Updated December 23rd

Surviving Your Crazy Family

     As is the tradition on Motards every Christmas, I present to you a story that originally ran in my school newspaper way back in 1997.
     It's that time of year again; a time of happiness, a time of giving and gifts, and understanding of your fellow man . . .unless of course that fellow man happens to be a family member.  For some inexplicable reason, thousand upon thousands of people will be torturously forced (although I have head there are some, s&m fanatics most likely, that enjoy spending time with there family, although, I have yet to come across these people) to spend time with those evil maniacal evil festering fiends otherwise know as "family".  I know what you're thinking. . .how am I going to make it through this trying time?  Well, hopefully, these tips will help you in your quest.
  1. Create Distance.
        It's vital that you put as much distance between you and the psycho family as possible.  Unfortunately, there are family elders, such as parents, and grand parents, that make this very difficult.  So it's going to take some creativity to over come this obstacle.  Find excuses to go out to the garage a lot; your family may think you're crazy, brushing your teeth in the garage a lot, but hey, it's better then hearing grandpa babble on about some obscure thing called "World War 2" (whatever that is)

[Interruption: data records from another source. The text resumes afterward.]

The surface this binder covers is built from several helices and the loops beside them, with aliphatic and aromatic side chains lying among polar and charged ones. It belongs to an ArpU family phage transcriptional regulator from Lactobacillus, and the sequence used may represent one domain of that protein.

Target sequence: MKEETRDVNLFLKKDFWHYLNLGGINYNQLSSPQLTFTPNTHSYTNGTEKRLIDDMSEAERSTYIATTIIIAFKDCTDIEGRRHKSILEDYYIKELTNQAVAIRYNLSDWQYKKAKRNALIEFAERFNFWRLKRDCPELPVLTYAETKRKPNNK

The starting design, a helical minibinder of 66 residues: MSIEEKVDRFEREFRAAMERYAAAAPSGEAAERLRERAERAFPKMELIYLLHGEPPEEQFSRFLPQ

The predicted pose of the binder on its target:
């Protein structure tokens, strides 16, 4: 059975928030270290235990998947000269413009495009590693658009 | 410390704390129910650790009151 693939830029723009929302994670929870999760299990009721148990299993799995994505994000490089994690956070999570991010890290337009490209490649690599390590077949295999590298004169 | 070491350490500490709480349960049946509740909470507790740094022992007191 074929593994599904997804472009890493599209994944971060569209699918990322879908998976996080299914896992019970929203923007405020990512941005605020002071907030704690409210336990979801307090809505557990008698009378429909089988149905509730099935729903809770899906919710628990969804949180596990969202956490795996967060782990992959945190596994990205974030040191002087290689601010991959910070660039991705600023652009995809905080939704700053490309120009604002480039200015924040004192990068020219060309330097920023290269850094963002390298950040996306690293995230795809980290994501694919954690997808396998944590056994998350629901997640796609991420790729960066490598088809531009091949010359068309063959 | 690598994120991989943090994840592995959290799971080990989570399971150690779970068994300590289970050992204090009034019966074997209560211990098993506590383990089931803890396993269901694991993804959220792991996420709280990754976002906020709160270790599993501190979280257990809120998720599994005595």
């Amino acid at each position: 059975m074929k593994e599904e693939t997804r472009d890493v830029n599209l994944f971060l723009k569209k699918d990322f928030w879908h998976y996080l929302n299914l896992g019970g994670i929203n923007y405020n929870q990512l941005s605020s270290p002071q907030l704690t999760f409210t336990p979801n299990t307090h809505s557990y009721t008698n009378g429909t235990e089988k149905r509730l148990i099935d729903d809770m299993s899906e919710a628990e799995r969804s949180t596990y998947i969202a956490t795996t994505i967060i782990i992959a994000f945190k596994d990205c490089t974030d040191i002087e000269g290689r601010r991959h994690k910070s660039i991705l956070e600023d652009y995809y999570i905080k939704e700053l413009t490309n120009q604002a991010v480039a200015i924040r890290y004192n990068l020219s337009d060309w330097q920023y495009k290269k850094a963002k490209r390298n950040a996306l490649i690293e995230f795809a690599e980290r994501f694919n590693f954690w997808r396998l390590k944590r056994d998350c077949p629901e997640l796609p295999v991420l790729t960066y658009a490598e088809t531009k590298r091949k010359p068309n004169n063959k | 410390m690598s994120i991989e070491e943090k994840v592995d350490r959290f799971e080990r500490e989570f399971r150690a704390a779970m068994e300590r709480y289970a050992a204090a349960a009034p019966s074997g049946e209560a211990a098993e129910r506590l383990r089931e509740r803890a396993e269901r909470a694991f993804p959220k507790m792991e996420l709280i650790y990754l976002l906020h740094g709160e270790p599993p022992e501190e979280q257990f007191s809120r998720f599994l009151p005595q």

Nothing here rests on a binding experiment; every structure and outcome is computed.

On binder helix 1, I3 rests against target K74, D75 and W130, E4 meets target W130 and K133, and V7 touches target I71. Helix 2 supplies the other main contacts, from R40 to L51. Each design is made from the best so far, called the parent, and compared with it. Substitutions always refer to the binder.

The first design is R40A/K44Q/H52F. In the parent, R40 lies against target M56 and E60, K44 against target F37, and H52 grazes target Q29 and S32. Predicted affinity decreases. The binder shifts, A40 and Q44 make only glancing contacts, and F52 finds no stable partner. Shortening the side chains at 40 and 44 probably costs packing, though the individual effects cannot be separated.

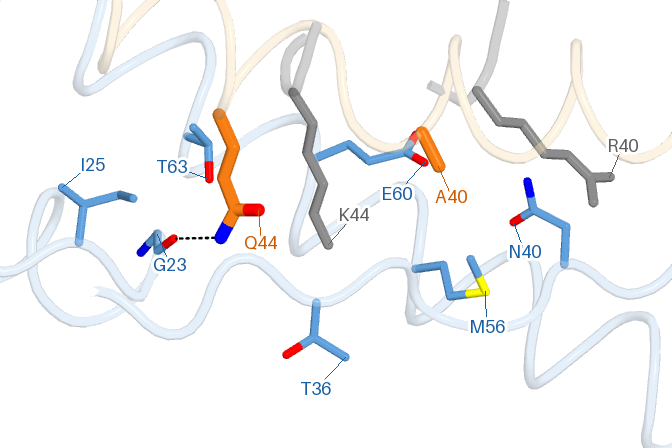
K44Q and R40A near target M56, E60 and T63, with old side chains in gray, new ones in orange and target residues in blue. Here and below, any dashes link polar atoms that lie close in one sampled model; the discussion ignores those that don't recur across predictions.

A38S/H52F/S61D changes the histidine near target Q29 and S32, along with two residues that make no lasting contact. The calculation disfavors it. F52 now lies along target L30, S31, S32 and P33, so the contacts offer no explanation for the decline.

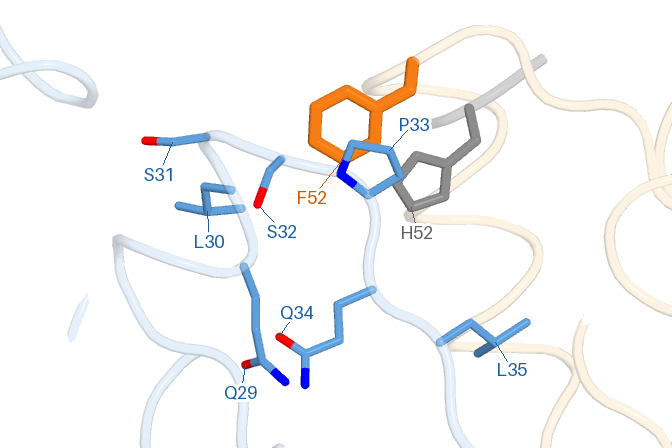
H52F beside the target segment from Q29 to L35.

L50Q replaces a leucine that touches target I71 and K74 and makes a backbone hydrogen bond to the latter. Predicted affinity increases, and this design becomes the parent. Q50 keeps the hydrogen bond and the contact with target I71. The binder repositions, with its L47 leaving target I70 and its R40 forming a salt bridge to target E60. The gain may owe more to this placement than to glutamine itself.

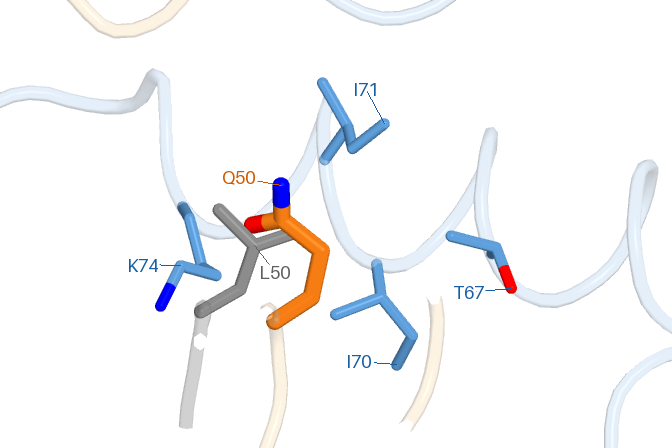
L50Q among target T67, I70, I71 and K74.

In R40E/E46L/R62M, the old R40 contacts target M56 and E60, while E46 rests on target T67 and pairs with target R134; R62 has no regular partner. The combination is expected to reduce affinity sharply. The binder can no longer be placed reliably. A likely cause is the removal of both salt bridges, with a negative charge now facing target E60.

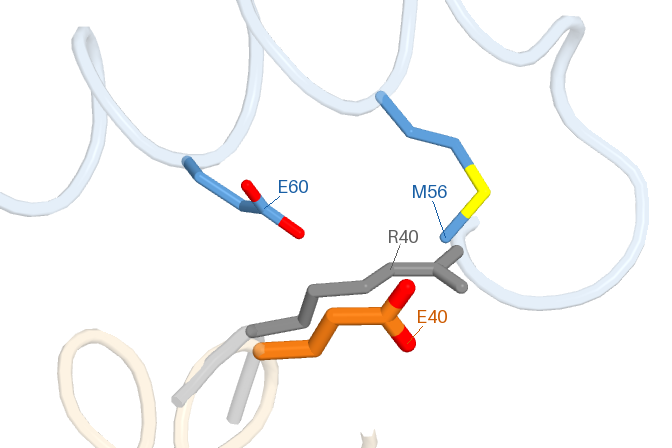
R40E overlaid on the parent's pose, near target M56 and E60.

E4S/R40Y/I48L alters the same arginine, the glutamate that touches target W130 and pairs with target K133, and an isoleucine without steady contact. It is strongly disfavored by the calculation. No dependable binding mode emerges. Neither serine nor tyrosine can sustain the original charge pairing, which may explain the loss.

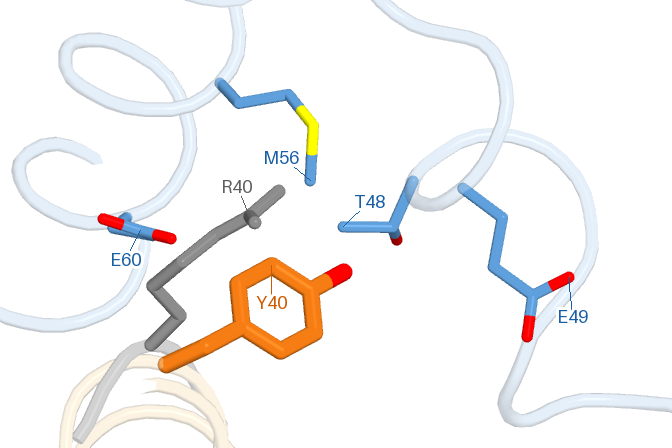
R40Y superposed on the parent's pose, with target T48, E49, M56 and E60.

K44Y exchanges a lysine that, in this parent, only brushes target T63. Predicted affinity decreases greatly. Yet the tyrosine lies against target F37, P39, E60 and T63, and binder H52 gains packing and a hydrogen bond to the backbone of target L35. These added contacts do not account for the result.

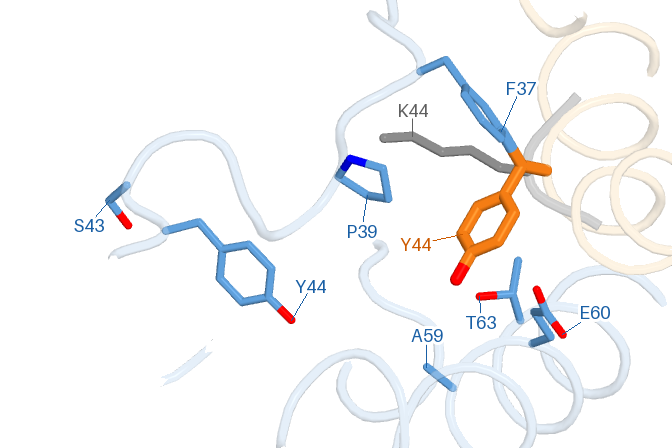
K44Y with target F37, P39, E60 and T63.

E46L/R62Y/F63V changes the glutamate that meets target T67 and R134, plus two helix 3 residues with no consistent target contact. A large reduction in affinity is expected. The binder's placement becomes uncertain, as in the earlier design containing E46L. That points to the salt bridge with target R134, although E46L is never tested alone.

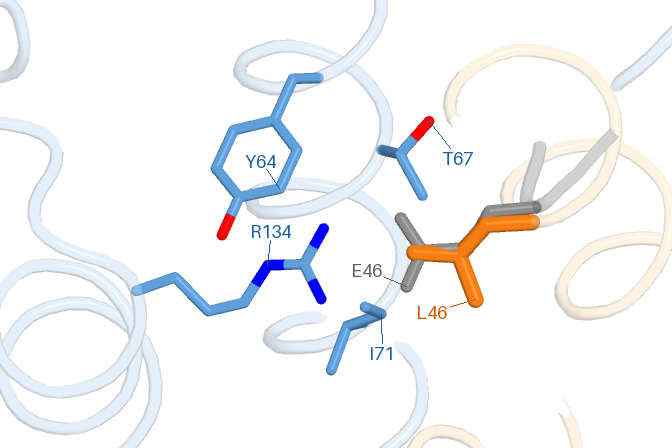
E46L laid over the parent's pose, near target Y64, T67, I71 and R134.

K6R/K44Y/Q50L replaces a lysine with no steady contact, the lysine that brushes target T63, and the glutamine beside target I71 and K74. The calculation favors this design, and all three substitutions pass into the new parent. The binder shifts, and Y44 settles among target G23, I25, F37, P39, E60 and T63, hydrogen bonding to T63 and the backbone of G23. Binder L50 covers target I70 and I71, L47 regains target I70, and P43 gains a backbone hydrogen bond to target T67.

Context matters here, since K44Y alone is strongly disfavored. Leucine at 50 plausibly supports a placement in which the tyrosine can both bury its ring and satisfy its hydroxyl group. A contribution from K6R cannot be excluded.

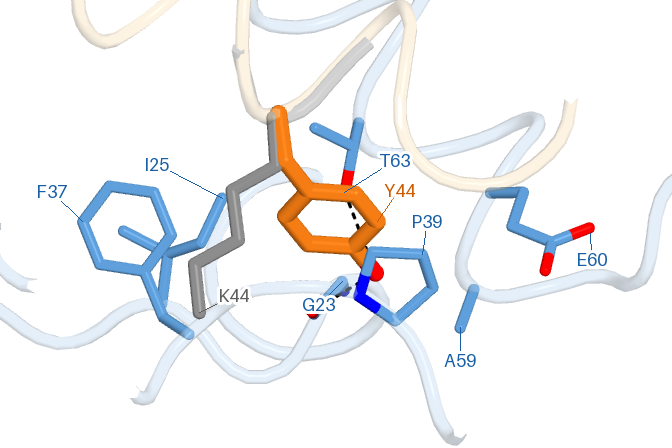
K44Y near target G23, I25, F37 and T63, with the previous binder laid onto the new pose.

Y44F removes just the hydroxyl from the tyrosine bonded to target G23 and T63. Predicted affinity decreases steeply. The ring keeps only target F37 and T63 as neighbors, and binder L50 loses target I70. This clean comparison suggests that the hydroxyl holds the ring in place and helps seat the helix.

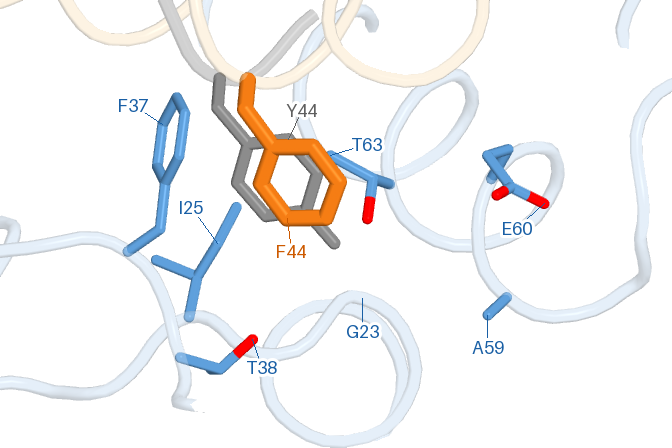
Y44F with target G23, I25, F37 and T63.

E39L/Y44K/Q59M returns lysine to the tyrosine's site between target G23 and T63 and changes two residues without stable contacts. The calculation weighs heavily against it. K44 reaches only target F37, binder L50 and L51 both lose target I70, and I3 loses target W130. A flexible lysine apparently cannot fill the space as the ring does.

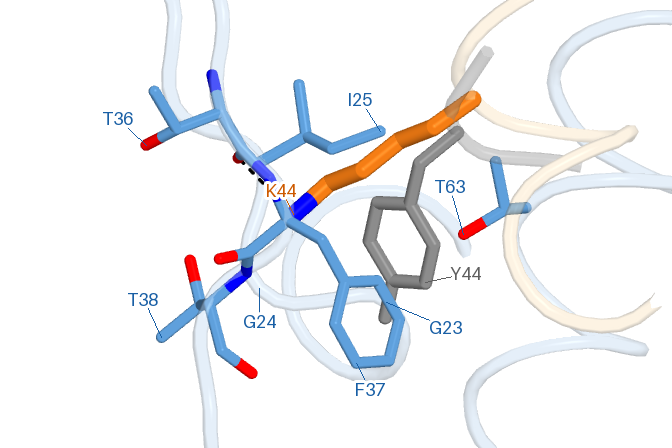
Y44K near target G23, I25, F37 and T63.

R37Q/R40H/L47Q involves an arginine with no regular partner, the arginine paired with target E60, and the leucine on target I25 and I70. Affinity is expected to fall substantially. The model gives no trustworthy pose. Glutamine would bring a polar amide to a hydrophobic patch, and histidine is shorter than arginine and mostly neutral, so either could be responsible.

  2. Make your family think you're crazy
        Yes, your family is crazy, I know.  But, they're in denial about there insanity.  So if you fake crazy then they'll back up.  Learn to talk incessantly to your invisible friend "Charlie the 8 foot Tuna"  Take up flying kites late at night.  Open the freezer door, put a pillow in there, turn to grandma and say "I'm just gonna lay down for a bit."  Occasionally walk up to your cat and gnaw on it a little bit.  Before you know it, your family problems will be just a distant memories.
  3. Come Down With a Serious disease
        Hmm. . .is there a rare virus going around that will prevent you from spending any time with your family during the holidays, yet will miraculously disappear when it's time for you go out for new years? Yep, for those of us with enough insight to discover it.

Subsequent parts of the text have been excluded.